The InVivo Blog has the scoop, here. Strictly on the D/L, D/L* -- though, as neither party has seen fit to make a press release, "Investor FAQ", or other public comment about it, mind you:
It seems New Merck has quietly terminated development of MK-2866, a selective androgen receptor modulator -- it hoped could be used to treat muscle and bone disorders. Back in 2007, Merck paid $40 million in up-front fees to license the candidate from GTx. Its GTx chemical name is Ostarine -- I guess now it ought to be called NOstarine -- per page 128 of Monday's Merck Form 10-K:
. . . .Old Merck and GTx, Inc. (“GTx”) entered into an agreement providing for a research and development and global strategic collaboration for selective androgen receptor modulators (“SARMs”), a new class of drugs with the potential to treat age-related muscle loss (sarcopenia) as well as other musculoskeletal conditions. Merck has discontinued internal development of MK-2866 (which is a SARM) under this agreement, and is currently discussing next steps with GTx. . . .

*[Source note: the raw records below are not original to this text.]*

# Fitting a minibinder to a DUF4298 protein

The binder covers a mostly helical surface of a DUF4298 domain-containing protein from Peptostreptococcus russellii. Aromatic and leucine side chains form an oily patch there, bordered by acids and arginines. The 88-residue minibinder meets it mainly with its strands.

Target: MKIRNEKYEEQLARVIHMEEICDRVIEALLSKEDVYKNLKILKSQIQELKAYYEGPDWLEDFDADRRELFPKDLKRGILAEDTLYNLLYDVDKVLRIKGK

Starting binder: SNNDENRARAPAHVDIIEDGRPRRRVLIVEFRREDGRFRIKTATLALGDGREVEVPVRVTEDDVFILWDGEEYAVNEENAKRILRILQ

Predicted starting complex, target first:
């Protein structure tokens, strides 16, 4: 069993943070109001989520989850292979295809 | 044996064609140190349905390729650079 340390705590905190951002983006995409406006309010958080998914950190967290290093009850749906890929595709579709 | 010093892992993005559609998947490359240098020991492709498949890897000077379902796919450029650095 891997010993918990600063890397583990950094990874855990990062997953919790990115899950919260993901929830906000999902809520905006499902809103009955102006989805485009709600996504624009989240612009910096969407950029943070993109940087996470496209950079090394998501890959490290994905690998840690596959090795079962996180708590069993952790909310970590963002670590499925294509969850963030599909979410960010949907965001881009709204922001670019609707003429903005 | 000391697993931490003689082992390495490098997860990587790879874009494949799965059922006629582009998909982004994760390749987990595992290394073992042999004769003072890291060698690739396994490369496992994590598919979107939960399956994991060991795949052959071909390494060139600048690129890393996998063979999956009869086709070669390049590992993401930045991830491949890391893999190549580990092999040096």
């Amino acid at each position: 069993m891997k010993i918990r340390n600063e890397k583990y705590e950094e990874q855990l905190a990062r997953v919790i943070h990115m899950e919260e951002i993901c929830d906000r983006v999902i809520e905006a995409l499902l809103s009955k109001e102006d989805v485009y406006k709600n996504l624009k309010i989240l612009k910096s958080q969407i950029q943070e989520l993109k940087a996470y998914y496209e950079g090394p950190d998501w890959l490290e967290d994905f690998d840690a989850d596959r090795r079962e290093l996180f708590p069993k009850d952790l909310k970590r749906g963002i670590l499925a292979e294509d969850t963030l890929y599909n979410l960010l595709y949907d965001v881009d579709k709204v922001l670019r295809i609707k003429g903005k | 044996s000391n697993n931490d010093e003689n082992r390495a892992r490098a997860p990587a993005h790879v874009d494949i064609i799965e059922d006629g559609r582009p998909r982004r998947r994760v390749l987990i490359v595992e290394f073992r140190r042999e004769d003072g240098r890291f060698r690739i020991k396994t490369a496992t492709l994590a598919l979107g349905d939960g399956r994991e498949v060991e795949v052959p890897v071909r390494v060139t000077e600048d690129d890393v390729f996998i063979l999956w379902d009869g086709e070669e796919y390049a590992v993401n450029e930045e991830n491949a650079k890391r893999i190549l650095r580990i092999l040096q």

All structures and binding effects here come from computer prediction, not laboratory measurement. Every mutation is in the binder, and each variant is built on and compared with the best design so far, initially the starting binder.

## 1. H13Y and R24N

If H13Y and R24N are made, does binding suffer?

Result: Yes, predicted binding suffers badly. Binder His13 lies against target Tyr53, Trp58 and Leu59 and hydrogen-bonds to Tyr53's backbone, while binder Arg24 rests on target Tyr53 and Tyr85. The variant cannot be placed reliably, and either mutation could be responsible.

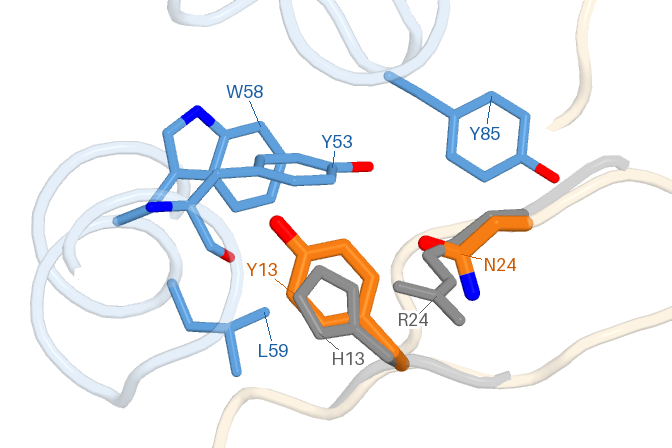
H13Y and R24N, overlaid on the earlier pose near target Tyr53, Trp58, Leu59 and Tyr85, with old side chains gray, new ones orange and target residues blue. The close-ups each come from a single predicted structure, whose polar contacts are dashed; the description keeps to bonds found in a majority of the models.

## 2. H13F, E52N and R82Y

As InVivo points out, GTx will likely see its stock price decline, as a result -- with milestone completions, the MK 2866 deal would have paid GTx up to $462 million. Not any longer, it would seem.
So the rationalization and prioritization of New Merck's R&D continues.
* D/L, D/L is "on the down-low, down-low" -- essentially through clenched teeth, that is. I'll be on jets most of the day, so this will likely be the only post for March 4, 2010. Keep it spinnin' in Good Karma!